What is needed: Find the word "dashes" in the data below and copy each line that holds it.

Records for processing:
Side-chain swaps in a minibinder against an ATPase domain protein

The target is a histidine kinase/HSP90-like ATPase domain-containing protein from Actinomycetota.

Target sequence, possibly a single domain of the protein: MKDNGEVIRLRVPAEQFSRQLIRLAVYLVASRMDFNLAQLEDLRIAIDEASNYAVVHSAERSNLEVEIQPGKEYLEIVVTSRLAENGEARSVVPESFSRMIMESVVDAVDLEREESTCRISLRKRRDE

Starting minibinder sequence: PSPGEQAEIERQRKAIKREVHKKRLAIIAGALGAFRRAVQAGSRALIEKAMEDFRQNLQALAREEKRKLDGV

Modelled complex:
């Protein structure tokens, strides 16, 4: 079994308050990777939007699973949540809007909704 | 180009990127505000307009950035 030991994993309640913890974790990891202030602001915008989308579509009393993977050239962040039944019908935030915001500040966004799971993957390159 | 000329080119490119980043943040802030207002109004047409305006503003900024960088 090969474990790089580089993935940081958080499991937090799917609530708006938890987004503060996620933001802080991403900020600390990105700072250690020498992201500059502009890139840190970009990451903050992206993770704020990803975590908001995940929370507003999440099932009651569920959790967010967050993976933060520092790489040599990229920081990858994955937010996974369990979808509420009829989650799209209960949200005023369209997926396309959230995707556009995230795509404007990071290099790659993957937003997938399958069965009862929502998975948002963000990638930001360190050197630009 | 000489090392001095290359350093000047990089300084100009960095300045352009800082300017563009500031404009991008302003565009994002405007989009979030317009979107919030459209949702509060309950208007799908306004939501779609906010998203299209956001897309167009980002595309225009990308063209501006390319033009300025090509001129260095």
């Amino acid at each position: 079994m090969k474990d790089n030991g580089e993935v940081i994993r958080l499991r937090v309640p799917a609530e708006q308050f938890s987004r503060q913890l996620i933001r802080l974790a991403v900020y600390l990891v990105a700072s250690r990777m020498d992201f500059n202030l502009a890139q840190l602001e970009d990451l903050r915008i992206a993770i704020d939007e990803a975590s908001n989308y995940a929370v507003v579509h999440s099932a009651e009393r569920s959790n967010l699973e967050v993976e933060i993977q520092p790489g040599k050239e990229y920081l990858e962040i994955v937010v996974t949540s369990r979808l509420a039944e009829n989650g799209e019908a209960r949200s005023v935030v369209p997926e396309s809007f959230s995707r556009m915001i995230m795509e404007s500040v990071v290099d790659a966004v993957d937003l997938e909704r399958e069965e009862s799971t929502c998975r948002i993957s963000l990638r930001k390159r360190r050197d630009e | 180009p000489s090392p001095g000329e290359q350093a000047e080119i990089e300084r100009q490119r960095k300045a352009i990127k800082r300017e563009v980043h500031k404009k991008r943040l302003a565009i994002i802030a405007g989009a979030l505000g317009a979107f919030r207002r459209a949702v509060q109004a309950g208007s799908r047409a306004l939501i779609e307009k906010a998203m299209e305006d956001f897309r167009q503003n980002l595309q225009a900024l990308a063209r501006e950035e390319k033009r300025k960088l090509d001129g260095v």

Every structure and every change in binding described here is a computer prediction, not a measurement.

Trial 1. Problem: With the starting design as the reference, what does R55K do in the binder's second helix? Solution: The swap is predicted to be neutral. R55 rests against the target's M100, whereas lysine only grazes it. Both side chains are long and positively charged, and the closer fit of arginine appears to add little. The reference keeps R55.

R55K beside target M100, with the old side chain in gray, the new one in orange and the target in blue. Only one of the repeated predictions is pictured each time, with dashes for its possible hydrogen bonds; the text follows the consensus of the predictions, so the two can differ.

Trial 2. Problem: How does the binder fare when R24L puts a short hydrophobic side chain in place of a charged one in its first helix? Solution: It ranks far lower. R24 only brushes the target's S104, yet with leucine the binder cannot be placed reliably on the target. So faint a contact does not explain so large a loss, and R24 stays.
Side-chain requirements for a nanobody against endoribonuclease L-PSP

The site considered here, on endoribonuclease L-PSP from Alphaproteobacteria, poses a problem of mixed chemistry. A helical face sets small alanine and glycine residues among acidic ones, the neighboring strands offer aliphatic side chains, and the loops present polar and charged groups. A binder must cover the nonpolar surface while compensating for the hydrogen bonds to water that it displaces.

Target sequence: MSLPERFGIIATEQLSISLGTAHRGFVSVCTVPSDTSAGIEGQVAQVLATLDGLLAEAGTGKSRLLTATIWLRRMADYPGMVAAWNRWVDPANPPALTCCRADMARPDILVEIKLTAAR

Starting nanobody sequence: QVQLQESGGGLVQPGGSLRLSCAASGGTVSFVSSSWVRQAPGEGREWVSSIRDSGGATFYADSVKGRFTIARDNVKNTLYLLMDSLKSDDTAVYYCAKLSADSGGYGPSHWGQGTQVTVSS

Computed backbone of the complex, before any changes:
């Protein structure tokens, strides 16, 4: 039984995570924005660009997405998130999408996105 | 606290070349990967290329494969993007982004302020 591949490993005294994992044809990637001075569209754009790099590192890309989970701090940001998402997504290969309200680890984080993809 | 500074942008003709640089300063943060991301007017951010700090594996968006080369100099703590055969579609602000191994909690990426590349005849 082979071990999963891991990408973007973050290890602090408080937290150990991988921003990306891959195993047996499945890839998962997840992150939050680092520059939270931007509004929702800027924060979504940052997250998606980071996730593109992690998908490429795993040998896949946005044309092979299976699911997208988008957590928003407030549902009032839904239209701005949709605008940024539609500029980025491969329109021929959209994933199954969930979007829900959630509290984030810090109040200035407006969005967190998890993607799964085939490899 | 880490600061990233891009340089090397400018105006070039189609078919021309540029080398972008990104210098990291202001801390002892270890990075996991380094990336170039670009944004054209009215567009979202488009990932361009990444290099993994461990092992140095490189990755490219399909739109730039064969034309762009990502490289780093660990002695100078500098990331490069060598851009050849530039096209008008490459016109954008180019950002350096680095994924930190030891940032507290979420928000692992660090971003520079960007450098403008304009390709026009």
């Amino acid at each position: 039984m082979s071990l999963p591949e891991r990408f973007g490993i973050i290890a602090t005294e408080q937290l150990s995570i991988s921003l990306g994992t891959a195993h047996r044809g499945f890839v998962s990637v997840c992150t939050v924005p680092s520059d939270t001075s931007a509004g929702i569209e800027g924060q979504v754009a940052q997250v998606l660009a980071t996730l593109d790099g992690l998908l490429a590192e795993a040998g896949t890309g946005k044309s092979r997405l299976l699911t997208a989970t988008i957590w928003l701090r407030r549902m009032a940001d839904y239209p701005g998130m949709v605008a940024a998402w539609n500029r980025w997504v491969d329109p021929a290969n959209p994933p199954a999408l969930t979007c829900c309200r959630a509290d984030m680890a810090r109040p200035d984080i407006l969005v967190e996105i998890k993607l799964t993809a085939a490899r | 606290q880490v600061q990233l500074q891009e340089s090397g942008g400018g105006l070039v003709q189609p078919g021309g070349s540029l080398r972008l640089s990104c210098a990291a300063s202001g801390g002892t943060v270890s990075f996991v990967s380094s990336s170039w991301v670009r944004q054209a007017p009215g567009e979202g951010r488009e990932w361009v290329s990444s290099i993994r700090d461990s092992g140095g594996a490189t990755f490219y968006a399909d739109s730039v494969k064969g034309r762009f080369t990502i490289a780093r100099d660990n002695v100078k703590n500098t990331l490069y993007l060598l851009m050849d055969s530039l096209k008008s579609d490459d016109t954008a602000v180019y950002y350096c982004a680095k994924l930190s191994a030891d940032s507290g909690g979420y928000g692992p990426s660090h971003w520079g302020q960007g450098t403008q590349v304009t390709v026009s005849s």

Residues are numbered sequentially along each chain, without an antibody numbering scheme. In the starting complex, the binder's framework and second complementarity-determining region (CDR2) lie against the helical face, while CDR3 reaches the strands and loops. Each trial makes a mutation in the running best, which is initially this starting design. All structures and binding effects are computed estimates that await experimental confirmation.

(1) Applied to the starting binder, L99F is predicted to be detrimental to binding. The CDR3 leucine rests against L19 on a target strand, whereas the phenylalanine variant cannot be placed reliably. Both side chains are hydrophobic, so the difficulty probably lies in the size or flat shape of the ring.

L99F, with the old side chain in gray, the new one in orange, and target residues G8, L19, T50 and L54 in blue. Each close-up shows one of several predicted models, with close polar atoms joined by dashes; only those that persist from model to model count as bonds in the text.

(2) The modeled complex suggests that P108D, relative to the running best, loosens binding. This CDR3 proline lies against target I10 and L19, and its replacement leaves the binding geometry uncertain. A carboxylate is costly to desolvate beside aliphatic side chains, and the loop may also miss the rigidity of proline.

Exercise response:
R55K beside target M100, with the old side chain in gray, the new one in orange and the target in blue. Only one of the repeated predictions is pictured each time, with dashes for its possible hydrogen bonds; the text follows the consensus of the predictions, so the two can differ.
L99F, with the old side chain in gray, the new one in orange, and target residues G8, L19, T50 and L54 in blue. Each close-up shows one of several predicted models, with close polar atoms joined by dashes; only those that persist from model to model count as bonds in the text.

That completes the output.